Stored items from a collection
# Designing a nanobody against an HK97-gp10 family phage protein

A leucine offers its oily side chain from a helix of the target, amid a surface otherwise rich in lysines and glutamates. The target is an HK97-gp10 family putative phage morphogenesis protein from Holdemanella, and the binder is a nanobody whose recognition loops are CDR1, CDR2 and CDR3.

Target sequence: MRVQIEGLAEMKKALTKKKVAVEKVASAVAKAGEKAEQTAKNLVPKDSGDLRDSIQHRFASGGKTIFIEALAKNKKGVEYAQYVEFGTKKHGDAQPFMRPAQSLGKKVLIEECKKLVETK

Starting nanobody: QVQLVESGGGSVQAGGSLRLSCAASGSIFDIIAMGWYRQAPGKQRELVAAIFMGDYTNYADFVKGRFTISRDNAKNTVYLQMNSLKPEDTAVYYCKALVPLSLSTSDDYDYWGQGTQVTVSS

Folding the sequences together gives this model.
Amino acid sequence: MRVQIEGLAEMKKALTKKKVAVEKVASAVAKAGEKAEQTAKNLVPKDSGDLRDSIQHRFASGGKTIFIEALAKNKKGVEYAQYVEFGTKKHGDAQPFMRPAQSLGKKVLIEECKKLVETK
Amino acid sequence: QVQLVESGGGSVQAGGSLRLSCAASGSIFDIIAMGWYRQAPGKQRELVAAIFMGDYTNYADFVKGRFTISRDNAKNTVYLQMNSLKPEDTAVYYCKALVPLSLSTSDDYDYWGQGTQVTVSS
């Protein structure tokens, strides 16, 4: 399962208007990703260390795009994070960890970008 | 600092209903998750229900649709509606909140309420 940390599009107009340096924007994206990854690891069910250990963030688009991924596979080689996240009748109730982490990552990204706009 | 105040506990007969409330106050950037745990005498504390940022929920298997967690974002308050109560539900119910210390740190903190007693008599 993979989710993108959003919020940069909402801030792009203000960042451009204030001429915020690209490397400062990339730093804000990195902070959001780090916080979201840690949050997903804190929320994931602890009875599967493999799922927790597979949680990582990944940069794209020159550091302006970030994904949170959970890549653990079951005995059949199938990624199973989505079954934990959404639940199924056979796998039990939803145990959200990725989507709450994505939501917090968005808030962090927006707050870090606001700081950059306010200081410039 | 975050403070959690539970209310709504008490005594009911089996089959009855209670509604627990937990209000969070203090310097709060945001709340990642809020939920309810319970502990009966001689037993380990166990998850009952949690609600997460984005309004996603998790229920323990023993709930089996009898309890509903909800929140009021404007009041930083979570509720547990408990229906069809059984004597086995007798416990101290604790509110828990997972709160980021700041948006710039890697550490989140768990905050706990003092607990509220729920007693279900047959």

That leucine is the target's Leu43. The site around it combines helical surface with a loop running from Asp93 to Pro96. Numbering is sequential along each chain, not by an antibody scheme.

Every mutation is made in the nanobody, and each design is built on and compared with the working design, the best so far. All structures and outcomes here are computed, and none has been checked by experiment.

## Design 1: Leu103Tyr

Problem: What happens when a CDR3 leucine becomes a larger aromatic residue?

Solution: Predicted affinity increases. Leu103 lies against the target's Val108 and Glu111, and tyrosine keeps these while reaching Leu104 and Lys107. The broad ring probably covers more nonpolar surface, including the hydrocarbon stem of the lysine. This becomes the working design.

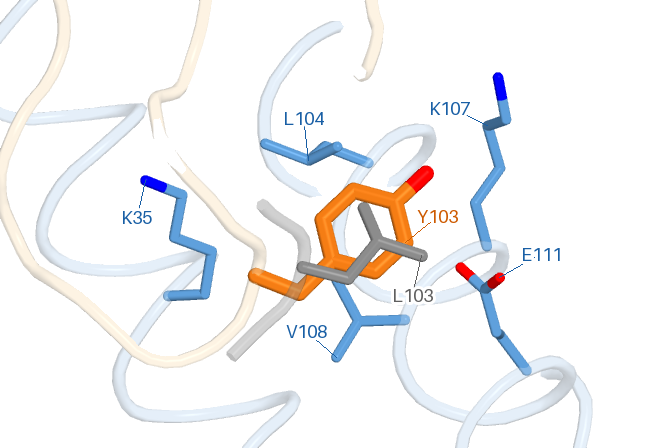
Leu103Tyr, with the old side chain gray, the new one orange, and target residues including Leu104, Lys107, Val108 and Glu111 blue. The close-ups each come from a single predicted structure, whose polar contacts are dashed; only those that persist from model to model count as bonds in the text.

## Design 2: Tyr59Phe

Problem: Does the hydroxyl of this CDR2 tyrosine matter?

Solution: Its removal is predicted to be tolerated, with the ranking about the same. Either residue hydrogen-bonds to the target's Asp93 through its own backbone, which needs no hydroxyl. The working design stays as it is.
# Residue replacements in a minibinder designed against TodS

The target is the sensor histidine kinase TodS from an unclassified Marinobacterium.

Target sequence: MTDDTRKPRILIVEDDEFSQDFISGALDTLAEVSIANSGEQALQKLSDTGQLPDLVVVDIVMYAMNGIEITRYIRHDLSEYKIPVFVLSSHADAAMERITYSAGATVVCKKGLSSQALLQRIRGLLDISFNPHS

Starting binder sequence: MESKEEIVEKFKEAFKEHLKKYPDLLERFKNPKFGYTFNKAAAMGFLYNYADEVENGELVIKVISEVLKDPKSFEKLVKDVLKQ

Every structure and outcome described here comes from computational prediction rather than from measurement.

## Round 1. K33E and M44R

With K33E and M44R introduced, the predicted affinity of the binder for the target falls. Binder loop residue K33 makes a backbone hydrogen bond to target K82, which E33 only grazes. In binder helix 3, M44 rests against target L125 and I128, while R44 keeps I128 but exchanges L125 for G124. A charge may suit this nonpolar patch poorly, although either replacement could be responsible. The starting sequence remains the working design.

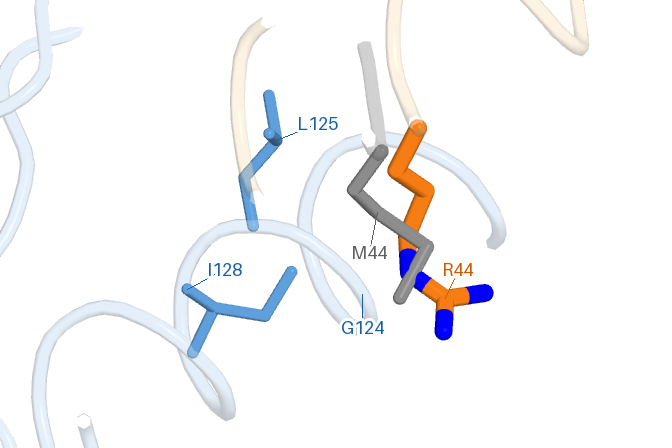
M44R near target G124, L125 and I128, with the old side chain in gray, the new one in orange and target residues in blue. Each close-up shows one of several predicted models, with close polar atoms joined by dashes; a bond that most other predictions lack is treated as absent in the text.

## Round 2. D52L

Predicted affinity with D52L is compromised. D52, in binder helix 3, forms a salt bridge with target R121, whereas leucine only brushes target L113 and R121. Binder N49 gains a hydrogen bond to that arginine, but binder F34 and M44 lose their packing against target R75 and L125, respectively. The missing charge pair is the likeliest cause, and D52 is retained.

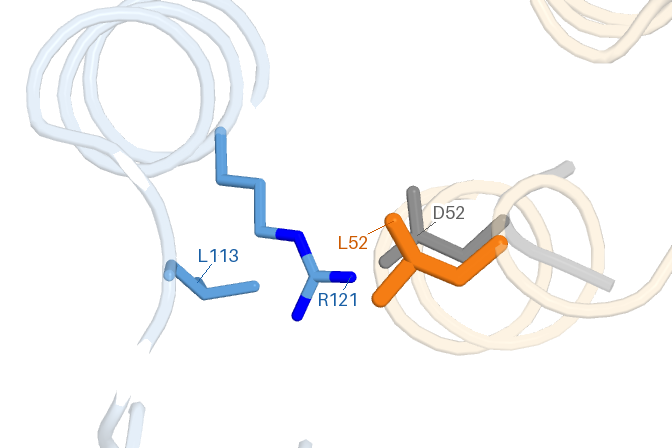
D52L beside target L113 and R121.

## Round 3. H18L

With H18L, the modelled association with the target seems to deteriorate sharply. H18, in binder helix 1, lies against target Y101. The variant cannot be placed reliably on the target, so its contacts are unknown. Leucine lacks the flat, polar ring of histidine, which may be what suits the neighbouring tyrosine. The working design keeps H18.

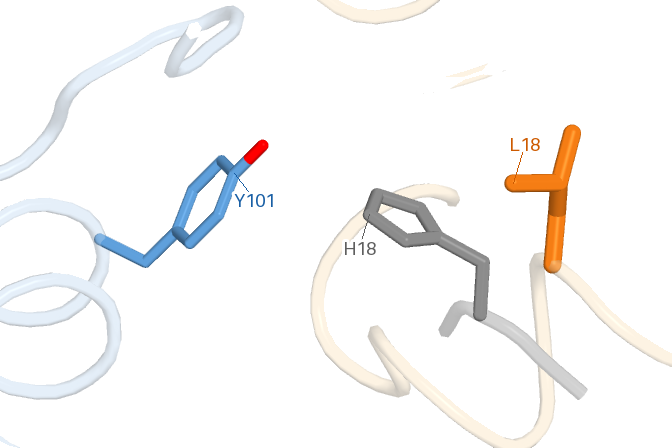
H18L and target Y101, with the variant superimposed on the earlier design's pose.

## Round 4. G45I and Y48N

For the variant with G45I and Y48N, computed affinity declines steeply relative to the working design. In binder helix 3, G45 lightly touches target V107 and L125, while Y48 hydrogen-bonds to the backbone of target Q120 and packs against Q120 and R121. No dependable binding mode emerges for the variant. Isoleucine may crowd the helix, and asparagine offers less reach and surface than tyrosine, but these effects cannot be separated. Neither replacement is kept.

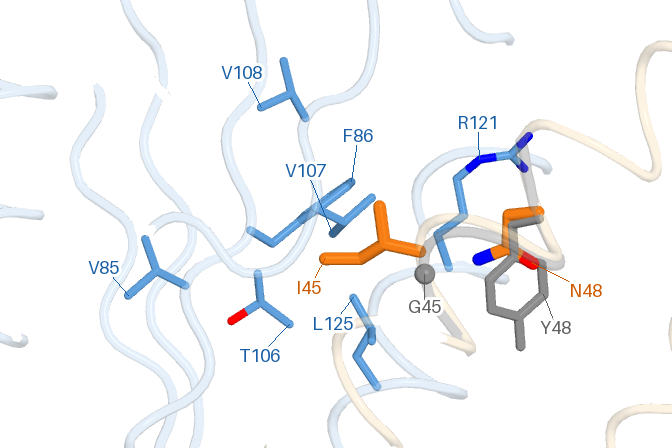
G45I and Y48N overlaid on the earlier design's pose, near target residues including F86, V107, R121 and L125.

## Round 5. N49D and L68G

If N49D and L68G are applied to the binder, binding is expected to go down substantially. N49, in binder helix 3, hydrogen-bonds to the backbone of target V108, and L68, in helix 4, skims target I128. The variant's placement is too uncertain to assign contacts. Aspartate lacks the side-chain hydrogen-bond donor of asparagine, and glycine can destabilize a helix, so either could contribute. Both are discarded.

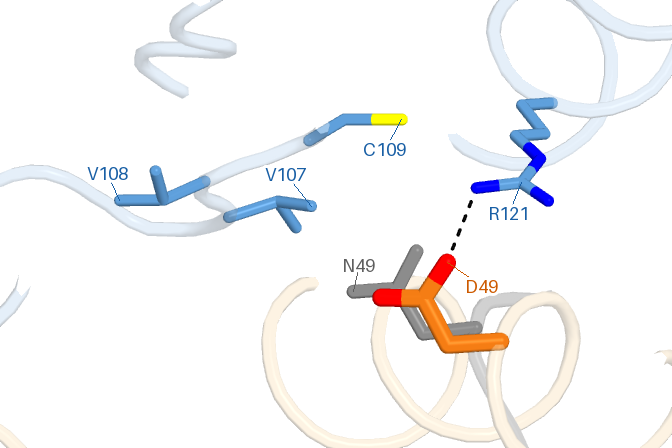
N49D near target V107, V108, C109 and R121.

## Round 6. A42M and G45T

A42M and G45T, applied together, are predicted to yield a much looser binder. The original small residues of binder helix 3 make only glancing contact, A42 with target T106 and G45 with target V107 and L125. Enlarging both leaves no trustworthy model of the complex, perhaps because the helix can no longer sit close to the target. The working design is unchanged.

| EXERCISE |
Leave out every picture, and copy exactly the lines above starting at the one holding "H18L and target" and ending at the one holding "## Round 5. N49D and L68G", no more and no less.

| SOLUTION FOR THIS PROBLEM |
H18L and target Y101, with the variant superimposed on the earlier design's pose.

## Round 4. G45I and Y48N

For the variant with G45I and Y48N, computed affinity declines steeply relative to the working design. In binder helix 3, G45 lightly touches target V107 and L125, while Y48 hydrogen-bonds to the backbone of target Q120 and packs against Q120 and R121. No dependable binding mode emerges for the variant. Isoleucine may crowd the helix, and asparagine offers less reach and surface than tyrosine, but these effects cannot be separated. Neither replacement is kept.

G45I and Y48N overlaid on the earlier design's pose, near target residues including F86, V107, R121 and L125.

## Round 5. N49D and L68G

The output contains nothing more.